Sometimes I read myself to a standstill, so I understand what Scorched was getting at.  Enough reading! I say, and go out and garden, or cook ... but so far, after a break, I always come back to books. They don't remain bricks to me for long.

And after Love Me, I'm itching to get back to something meatier. Like that dreadful Forbidden Colours, which makes me see what the point of reading and writing is.

Wednesday, November 14, 2012

Writing under the influence

The young Patrick White apparently admitted that 'he was very much under the influence of Gertrude'; also that he had been 'drunk with the technique of writing' and said that he 'had gone up that cul de sac the stream of consciousness' when he wrote his first novel Happy Valley at the age of 26.

Well, so have we all been much under the influence of Gertrude or perhaps I should only speak for myself. I was so much under the influence of Gertrude while writing About a Girl that, seeing the error of my ways, I rewrote those parts, telling my publisher about the first draft, 'Ignore that; I was under the influence of Gertrude'.

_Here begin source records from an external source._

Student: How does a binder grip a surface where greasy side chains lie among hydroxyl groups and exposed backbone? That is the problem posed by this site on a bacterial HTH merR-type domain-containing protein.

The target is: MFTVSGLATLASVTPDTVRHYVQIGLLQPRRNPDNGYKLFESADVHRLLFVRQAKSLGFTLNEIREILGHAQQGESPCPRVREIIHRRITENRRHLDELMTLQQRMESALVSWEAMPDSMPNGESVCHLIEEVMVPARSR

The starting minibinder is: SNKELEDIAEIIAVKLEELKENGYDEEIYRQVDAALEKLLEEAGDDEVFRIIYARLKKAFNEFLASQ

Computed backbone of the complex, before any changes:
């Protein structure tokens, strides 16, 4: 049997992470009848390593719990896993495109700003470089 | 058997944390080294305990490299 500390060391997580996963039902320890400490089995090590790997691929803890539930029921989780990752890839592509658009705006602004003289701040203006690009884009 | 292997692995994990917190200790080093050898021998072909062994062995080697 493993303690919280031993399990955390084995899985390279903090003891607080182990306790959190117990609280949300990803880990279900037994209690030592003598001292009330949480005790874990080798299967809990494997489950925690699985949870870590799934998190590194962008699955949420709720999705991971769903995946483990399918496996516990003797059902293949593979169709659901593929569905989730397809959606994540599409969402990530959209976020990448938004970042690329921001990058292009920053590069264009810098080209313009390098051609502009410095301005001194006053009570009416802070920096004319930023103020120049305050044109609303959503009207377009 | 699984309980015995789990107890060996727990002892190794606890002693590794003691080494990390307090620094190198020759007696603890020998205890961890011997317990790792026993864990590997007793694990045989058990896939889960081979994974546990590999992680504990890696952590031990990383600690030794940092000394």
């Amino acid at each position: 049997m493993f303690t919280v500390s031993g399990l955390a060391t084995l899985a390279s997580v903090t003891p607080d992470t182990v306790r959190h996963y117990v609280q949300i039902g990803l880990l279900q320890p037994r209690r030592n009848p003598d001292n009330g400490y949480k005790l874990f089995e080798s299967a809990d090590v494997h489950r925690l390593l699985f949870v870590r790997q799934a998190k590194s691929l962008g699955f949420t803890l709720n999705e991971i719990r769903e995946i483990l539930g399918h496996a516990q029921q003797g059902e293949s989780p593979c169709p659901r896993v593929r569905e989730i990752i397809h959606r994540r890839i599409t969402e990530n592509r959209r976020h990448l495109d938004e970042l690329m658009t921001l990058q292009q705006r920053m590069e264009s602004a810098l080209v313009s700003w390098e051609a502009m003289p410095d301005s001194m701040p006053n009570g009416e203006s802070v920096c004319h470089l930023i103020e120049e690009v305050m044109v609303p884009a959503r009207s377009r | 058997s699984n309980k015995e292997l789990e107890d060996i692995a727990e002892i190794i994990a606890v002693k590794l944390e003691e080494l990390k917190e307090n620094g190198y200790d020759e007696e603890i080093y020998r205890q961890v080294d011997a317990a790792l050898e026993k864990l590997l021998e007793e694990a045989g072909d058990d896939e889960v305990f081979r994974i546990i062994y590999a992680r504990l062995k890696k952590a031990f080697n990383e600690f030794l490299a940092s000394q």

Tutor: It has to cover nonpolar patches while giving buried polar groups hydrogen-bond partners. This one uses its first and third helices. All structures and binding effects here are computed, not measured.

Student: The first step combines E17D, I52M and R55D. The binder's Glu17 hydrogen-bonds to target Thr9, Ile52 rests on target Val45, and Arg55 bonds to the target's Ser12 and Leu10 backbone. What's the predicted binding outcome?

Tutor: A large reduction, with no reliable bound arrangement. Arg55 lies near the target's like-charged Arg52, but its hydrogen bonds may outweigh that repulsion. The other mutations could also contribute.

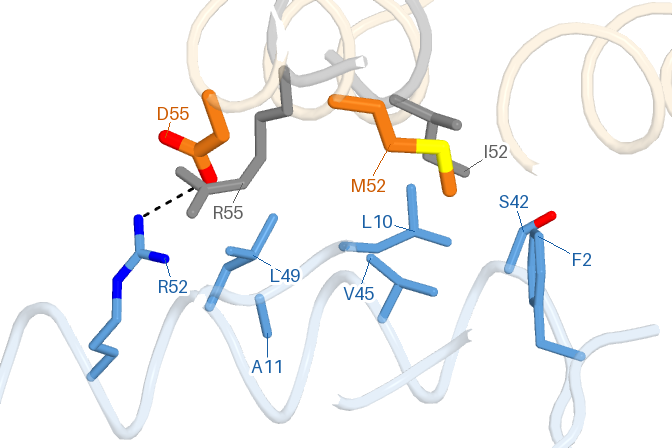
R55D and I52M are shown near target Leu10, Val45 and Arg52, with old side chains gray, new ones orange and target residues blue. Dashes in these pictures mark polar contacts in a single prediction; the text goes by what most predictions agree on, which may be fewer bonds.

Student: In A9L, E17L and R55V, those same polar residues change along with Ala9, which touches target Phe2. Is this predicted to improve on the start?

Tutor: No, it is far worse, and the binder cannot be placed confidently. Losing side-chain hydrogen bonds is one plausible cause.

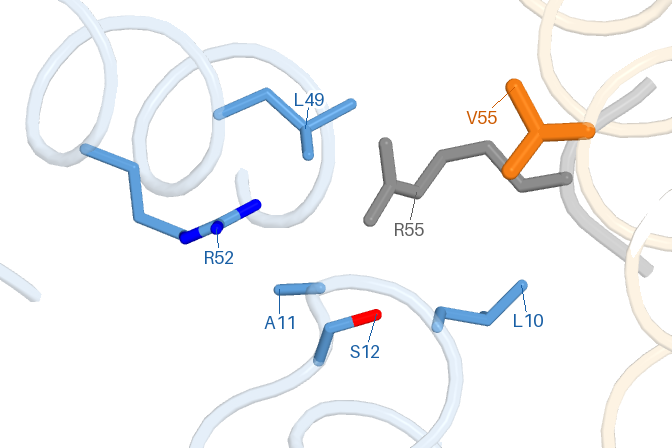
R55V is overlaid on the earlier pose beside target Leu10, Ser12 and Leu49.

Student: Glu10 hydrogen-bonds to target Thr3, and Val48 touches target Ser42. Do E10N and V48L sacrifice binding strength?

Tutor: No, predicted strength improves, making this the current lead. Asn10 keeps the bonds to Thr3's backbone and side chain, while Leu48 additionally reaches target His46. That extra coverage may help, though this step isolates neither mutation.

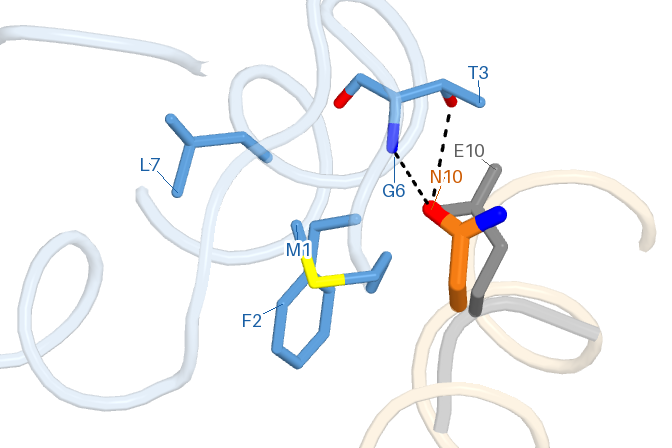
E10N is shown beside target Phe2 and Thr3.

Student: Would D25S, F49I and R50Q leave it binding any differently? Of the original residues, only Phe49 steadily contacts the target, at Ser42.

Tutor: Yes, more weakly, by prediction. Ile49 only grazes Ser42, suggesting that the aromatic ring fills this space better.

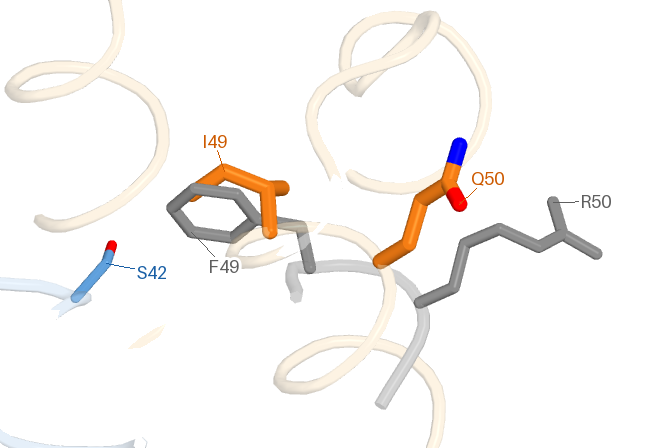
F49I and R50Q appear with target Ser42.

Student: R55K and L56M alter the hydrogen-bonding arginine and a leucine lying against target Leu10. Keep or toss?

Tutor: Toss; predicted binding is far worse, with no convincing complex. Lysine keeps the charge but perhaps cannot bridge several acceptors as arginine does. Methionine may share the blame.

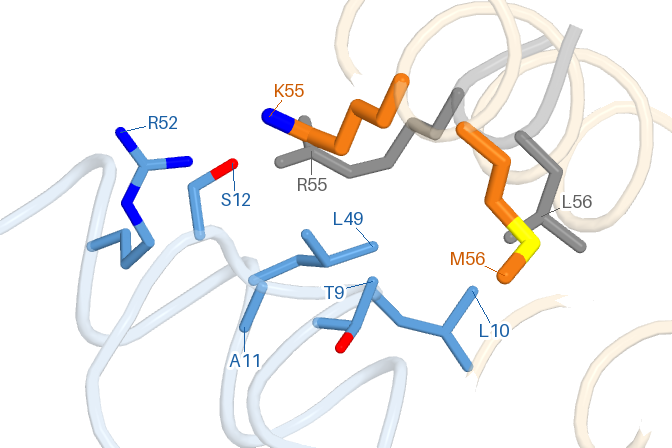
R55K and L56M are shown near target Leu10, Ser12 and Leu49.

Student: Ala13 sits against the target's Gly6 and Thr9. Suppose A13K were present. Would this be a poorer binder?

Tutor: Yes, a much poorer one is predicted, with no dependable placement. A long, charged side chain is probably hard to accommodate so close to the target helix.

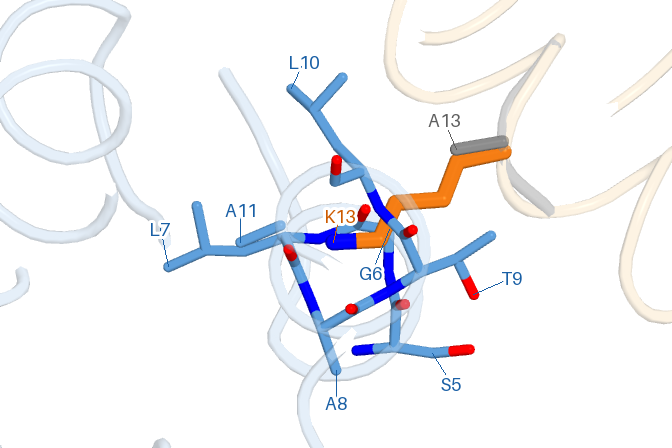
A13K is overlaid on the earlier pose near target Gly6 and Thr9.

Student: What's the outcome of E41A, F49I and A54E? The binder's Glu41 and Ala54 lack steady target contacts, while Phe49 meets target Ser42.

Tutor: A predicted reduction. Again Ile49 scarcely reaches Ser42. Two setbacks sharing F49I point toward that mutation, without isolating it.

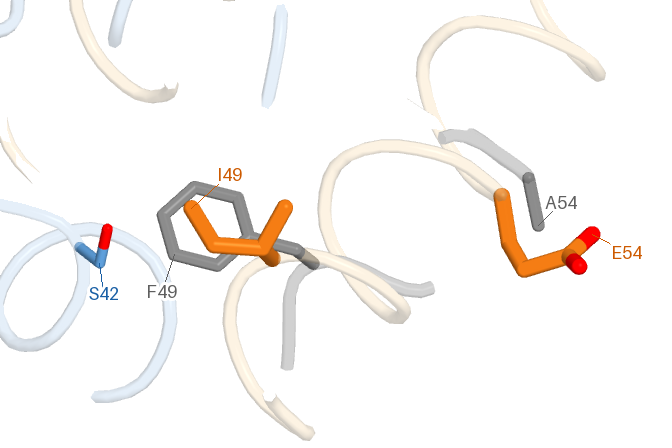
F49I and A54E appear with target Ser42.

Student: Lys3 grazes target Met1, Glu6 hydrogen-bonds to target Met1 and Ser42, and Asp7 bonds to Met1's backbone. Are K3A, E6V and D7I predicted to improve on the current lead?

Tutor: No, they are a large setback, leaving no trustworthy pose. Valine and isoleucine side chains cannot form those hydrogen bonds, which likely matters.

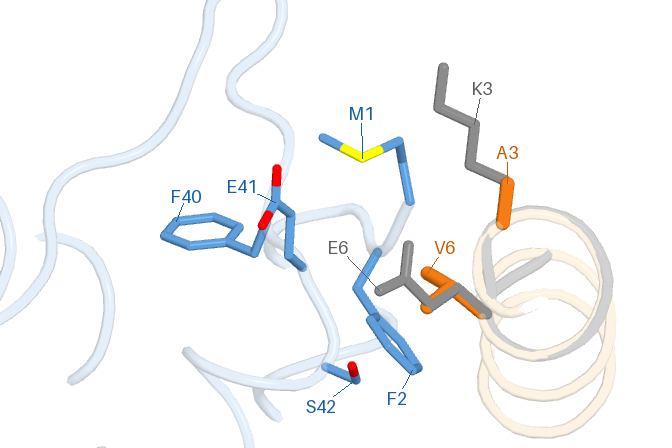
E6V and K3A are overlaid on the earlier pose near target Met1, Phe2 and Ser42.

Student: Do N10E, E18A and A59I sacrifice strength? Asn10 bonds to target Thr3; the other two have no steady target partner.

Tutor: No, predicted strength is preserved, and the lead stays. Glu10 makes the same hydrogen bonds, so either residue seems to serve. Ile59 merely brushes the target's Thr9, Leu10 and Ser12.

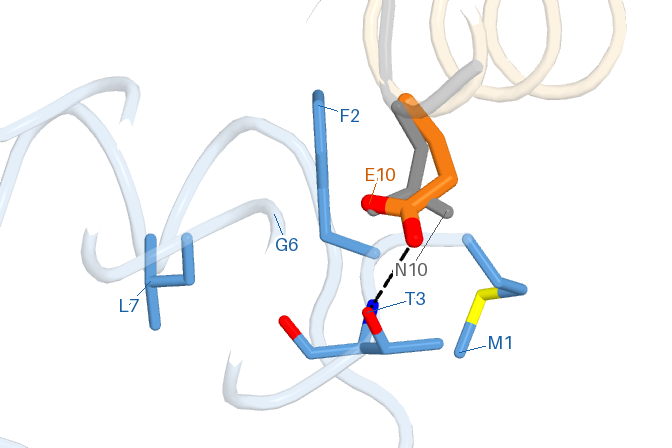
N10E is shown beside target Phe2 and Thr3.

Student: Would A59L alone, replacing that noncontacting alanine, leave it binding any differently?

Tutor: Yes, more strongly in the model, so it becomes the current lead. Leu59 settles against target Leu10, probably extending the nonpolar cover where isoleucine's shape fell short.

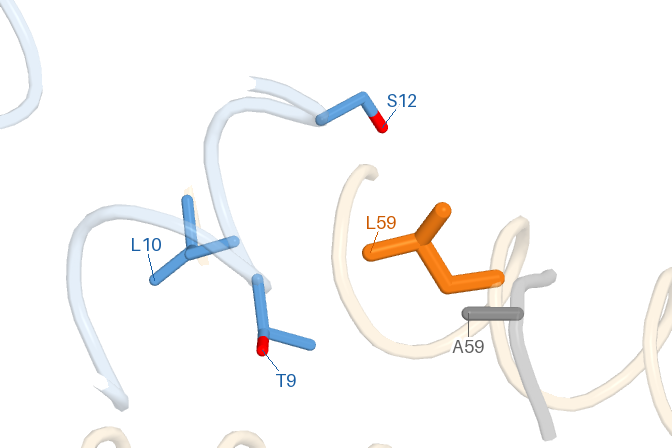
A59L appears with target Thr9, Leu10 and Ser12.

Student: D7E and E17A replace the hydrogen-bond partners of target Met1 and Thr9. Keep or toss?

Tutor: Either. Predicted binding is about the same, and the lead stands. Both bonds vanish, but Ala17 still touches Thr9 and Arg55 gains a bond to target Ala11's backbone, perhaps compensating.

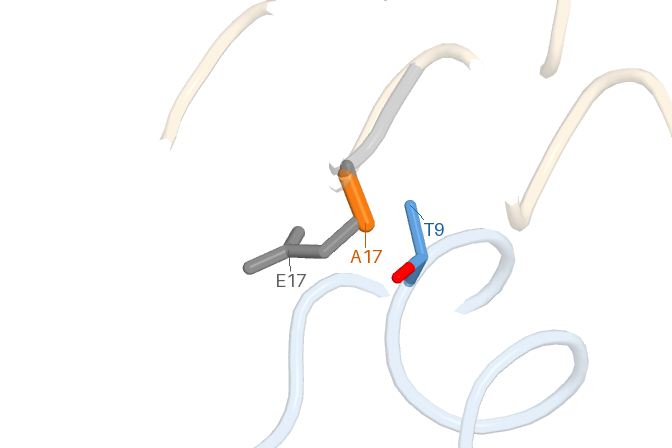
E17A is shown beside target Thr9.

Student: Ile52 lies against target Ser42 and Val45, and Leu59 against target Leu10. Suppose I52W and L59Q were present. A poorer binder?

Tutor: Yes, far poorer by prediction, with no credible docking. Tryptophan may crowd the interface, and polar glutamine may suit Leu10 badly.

Stein is very influential. To read her makes you think that all other writing is  dull and predictable. You automatically begin writing like Stein - it's infectious. I think the best thing about Gertrude is that she makes writing look like an adventure. Words only mean what you want them to mean and sentences are emotional or is that paragraphs.

"Think of a sentence not however or with a mound but just as pointed and polite and shortly." (Stein: How To Write)

Happy Valley has recently been republished by Text Publishing for the first time since 1939. White never allowed it to be reissued in his lifetime, perhaps because he thought it a juvenile and inferior work, or perhaps because he feared prosecution by the Chinese family he used as a basis for the Quongs of Happy Valley.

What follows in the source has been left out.